On a delayed evening flight last winter I watched a man in the row ahead ease his seat back roughly four inches, and the woman behind him treat it as a declaration of war. She did not say a word. She simply planted both knees into the seatback and began, very slowly, to bounce. He reclined; she drummed. Two adults, conducting an entire hostility in Morse code, because a company neither of them will ever meet had sold the same four inches of air to both of them.

That is the part the manners debate keeps missing. A 2022 Vacationer survey of 1,098 Americans found that more than 77 percent think it is rude to fully recline your seat; only 23 percent said it was fine. It is tempting to read that as proof the flying public has lost its manners. It is nothing of the sort. Back in 2014, FiveThirtyEight asked whether reclining was rude at all, a milder act than a full recline, and even then 41 percent said yes. The two polls did not ask the identical question, so I will not sell you a tidy doubling. But put it to the fuller act today and better than three in four object, and the objection keeps climbing in step with the shrinking seat.

The numbers are not subtle. Economy seat pitch, the distance from your seatback to the one ahead, has fallen from around 35 inches before airline deregulation in 1978 to about 31 today, and as little as 28 on the budget carriers, according to the passenger group FlyersRights; seat width has narrowed too, from roughly 18.5 inches to 17. The airlines did not remove the recline button; they removed the space the recline used to borrow from. When American Airlines gave three rows of its new jets a sub-30-inch pitch in 2017, the outcry was loud enough that it backed off within weeks. WestJet went further: it installed 28-inch rows on some two dozen jets, a video of a family wedged into them drew over a million views, and in January it scrapped the plan outright and is reverting to a 30-inch pitch. The scarcity is manufactured, and manufactured scarcity always ends the same way: two customers snarling at each other over something the seller took.

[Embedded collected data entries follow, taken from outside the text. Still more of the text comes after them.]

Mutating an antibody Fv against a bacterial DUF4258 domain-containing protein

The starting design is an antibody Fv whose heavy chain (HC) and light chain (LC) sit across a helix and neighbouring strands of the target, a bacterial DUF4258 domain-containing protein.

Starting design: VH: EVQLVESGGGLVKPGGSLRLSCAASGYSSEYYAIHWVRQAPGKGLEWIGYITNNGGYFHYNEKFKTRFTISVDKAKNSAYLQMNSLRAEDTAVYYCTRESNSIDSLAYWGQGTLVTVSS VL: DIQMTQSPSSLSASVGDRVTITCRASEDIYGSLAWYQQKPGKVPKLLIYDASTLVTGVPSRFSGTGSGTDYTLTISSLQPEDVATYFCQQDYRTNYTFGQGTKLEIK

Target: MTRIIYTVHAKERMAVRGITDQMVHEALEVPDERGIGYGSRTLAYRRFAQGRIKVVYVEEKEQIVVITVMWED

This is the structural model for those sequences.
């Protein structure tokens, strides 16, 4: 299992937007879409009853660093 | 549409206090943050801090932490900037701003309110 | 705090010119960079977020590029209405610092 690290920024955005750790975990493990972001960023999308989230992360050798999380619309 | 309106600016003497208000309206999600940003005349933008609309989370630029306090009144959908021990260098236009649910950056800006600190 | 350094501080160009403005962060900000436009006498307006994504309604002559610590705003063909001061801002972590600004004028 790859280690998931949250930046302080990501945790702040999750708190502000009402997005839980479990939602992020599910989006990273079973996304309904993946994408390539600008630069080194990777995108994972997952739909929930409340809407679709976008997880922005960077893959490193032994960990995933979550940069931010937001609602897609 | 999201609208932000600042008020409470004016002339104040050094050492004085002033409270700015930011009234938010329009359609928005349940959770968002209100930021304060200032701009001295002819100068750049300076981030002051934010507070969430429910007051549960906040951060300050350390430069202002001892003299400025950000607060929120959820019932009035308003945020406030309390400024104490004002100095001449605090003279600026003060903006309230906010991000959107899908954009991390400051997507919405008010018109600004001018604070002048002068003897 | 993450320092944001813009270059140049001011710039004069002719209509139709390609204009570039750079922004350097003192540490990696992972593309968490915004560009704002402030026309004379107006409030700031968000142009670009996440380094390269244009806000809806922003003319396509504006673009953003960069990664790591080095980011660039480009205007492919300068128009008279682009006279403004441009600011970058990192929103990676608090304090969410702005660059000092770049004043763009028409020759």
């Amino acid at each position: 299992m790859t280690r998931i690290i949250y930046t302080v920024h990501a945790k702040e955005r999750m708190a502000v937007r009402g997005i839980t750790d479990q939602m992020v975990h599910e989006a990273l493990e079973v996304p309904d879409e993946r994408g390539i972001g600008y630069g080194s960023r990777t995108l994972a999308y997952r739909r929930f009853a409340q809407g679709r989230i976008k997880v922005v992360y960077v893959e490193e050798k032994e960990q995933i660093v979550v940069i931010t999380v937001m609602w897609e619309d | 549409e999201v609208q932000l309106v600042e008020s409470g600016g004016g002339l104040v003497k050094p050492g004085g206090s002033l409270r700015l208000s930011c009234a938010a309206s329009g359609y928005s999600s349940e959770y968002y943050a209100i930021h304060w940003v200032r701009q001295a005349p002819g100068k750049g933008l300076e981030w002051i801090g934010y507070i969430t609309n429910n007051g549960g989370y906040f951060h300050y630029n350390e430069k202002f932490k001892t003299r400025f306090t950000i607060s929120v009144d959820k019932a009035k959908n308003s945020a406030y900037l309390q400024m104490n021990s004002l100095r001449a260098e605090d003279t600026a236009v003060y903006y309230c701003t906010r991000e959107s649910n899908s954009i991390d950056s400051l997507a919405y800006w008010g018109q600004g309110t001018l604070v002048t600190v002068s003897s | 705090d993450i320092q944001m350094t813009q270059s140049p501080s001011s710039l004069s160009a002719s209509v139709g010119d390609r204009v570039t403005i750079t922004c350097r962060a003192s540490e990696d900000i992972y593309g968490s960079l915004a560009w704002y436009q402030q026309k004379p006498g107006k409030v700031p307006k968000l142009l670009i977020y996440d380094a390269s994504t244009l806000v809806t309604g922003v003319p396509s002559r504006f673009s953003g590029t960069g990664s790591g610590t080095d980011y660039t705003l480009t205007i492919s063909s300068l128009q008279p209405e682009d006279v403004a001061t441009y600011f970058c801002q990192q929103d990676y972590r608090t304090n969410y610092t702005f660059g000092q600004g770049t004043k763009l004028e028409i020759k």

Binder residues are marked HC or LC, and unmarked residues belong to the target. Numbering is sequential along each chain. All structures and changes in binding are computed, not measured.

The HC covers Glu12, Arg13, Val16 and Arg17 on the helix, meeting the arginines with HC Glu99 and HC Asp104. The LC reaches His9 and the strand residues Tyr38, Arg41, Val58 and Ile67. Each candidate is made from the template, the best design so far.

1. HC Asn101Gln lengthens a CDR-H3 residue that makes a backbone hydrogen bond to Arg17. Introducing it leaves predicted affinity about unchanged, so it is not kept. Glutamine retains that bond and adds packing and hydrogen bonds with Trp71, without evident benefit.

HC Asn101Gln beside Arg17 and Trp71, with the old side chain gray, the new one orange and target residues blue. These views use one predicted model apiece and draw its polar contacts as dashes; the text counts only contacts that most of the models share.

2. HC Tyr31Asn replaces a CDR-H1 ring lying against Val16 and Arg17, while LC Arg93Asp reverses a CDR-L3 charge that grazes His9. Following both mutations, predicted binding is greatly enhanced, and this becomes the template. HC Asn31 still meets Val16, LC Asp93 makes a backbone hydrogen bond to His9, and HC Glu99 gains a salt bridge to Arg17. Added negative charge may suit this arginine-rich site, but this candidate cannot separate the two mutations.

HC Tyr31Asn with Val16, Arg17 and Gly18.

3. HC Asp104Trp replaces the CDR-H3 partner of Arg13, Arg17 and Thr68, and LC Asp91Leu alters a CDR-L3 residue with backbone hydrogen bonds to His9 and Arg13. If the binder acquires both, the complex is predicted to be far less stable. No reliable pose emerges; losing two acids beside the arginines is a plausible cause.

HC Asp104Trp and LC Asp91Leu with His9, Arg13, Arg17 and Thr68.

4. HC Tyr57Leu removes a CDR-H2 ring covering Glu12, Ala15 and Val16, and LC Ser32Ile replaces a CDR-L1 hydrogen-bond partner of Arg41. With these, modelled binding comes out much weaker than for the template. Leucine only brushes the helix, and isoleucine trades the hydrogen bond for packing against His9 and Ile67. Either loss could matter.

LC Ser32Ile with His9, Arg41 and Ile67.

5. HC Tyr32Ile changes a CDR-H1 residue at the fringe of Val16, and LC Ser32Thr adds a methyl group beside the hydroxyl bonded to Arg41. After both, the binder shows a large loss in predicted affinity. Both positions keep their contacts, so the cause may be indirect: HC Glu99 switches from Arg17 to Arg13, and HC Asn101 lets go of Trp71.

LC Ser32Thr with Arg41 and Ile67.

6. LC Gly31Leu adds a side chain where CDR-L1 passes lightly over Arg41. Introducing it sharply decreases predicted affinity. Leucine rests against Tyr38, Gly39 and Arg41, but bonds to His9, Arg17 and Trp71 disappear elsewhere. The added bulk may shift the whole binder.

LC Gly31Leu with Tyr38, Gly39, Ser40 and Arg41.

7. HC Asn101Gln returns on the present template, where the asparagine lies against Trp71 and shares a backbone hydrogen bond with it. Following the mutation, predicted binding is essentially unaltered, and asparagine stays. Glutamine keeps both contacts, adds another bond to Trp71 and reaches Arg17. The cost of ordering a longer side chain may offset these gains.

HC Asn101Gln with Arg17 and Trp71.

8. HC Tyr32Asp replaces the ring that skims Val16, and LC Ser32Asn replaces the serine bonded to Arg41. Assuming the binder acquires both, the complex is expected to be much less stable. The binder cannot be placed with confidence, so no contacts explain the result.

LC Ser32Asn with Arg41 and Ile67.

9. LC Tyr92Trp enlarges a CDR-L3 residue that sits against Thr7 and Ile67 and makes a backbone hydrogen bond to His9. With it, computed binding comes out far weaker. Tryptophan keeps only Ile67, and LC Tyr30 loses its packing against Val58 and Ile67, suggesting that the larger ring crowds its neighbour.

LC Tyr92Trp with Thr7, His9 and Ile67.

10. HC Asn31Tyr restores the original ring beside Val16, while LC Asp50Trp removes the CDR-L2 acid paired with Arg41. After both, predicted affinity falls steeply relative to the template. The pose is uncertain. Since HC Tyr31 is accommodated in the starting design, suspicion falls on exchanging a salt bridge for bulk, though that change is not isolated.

So let me be plain about the rule, because the survey has frightened people into thinking reclining is a social crime. It is not. It is a function the airline sold you, and the flight attendants agree. Asked directly, six of them told Outside Online that reclining is perfectly acceptable, provided you do it gently, and that they would rather you sat upright during the meal service so the person behind you can lift a fork. You are allowed to lean back. You are not allowed to do it like you are slamming a door.

The etiquette, then, is small and entirely doable. Glance behind you first. Ease the seat, do not fling it. Sit up while trays are down. On a red-eye, recline with a clear conscience; on a two-hour hop in daylight, perhaps we can all tough it out. And resist the knee-drumming: the FAA's zero-tolerance fines, which run up to tens of thousands of dollars per violation and once reached a proposed $81,950, are the bill for what these cabin disputes become when nobody backs down.

Keep the courtesy. Bin the guilt. And save your real annoyance for the party that sold your knees out from under you, which is not the stranger in front, but the airline that measured the gap and decided you would never notice the difference.